To build a more complete picture, scientists consider a host of factors including temperature but also humidity, wind speed, clothing, direct sunshine, and even the amounts of concrete or greenery in the area.
All these play a big role in how the body perceives, and most importantly responds to, extreme heat.
There are many ways to measure heat stress, some of which are decades old, but all try to boil down different environmental readings into a single number or graph.
- 'Feels like' -
One of the oldest methods is known as wet-bulb temperature, a useful gauge in situations where the thermometer reading may not seem too extreme but when combined with humidity becomes unbearable, even lethal.
Just six hours exposed to 35 degrees Celsius with 100 percent humidity is enough to kill a healthy person, scientists said in 2023. Above this limit, sweat cannot evaporate off the skin, and the body overheats and expires.
Copernicus, the EU's climate monitor, uses the Universal Thermal Climate Index (UTCI), which considers temperature and humidity but also wind, sunshine and radiated heat to rank heat stress levels from moderate to extreme.

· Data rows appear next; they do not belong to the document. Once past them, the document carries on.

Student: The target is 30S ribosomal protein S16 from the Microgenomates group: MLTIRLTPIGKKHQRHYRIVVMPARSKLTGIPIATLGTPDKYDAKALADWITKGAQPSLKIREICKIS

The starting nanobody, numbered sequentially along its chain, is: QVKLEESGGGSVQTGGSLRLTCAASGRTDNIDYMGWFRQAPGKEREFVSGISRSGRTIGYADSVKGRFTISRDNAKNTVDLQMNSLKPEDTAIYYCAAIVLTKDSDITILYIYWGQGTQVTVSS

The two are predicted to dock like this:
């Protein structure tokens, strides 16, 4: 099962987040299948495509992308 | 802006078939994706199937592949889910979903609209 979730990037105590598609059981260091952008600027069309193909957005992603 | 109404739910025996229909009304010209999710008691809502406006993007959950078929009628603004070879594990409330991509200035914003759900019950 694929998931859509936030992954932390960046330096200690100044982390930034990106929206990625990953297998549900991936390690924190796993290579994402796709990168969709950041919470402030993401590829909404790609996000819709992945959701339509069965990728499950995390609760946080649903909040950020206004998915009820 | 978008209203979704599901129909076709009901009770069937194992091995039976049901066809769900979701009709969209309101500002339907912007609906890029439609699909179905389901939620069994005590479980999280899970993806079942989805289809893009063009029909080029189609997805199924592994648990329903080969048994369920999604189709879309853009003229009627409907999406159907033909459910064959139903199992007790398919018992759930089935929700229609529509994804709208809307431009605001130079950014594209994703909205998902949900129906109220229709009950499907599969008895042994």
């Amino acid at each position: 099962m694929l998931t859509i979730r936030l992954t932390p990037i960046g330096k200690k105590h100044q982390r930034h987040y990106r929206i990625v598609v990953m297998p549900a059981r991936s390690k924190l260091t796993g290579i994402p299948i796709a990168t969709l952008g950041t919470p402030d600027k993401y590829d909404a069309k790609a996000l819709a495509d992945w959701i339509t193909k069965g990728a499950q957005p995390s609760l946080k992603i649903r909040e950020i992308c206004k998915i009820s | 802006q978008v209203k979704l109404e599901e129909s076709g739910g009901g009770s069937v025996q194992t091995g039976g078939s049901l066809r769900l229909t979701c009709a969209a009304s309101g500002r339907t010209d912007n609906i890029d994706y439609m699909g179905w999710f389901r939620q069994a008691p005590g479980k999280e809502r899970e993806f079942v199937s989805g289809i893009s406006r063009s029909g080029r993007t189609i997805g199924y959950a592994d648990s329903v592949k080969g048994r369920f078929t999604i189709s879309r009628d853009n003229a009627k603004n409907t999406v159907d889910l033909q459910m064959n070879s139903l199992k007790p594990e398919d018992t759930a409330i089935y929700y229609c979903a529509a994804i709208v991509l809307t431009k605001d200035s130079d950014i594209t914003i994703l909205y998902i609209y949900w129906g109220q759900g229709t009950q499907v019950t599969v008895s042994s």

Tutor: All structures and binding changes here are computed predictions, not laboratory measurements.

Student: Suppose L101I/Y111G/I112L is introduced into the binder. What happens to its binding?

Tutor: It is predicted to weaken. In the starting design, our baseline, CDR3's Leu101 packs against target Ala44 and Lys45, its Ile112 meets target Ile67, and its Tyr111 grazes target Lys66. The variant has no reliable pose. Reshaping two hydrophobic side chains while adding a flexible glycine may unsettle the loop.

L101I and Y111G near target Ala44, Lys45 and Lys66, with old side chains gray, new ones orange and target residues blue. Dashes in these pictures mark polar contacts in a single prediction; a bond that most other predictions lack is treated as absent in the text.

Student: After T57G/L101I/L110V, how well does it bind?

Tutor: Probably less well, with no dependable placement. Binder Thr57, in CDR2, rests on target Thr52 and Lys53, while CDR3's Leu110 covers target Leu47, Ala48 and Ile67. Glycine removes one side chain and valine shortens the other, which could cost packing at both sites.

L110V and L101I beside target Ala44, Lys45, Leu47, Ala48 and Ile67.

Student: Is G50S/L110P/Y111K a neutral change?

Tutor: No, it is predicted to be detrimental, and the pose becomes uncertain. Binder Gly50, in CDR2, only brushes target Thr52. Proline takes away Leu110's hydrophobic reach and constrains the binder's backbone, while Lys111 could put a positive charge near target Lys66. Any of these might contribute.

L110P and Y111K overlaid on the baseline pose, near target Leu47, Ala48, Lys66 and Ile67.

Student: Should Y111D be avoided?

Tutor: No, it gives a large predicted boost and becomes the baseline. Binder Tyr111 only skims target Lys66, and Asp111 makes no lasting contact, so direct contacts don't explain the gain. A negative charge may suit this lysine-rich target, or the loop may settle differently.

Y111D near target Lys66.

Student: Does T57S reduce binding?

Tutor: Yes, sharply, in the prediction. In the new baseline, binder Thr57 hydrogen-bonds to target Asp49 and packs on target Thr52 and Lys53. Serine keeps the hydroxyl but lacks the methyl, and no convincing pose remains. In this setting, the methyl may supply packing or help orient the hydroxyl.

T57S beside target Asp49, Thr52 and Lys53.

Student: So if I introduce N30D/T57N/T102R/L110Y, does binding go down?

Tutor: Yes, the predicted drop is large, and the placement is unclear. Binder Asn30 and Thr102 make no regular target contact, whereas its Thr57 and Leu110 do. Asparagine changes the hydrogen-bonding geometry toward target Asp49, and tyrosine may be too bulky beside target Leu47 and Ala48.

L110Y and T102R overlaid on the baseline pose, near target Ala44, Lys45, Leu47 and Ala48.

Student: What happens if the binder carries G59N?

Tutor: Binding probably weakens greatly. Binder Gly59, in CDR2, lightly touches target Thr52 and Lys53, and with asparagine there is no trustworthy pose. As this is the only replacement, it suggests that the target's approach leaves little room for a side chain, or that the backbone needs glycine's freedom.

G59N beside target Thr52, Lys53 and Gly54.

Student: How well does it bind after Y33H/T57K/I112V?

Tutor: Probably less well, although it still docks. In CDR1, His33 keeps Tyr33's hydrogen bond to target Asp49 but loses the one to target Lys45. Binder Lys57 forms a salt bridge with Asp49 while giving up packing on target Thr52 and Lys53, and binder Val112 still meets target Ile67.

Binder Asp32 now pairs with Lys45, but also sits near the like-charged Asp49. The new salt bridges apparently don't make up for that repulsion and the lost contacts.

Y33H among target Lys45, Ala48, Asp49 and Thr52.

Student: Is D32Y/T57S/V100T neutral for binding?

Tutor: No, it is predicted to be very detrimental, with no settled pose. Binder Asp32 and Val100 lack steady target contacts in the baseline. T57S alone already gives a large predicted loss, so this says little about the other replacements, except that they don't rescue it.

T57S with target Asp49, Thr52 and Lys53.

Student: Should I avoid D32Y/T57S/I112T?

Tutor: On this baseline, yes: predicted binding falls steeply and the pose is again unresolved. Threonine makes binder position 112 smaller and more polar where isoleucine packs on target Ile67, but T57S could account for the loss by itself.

Extreme heat stress, as judged by this index, is a "feels like" temperature of 46 Celsius and above, at which point it is necessary to take action to avoid health risks.
The Heat Index, used by the US National Weather Service, offers an "apparent temperature" based on heat and humidity in the shade, and a colour-coded graph denoting the likelihood of illness from exposure.
Canada has developed the Humidex rating, which combines heat and humidity into one number to reflect the "perceived temperature" and presents the associated risk in a four-step "guide to summer comfort" chart.
- Limitations -
Other examples of "thermal stress" indices include the Tropical Summer Index, Predicted Heat Strain and the mean radiant temperature.
They are not without limitations, and heatwave expert John Nairn said some measures worked better in some climates than others.
"It's not the same all around the world, about the way you approach it," Nairn told AFP.
The UTCI, for example, is excellent at reading heat stress in Germany, where it was first developed, but "a very poor measure" in global south countries, he said.
"It saturates and over-measures far too much. And it would over-alert for those communities who are chronically exposed to heat," said Nairn, who has advised governments and the WMO on heatwave policy.
These locations might get better heat stress readings using wet-bulb temperature, he said.
These indices also do not consider the impact of heat beyond health, he said, even though a heatwave could strand trains or overload air-conditioners.
"If your heat challenge is such that it gets to a level where your infrastructure is not going to operate, and it starts failing, that will have a return on humans no longer being protected," Nairn said.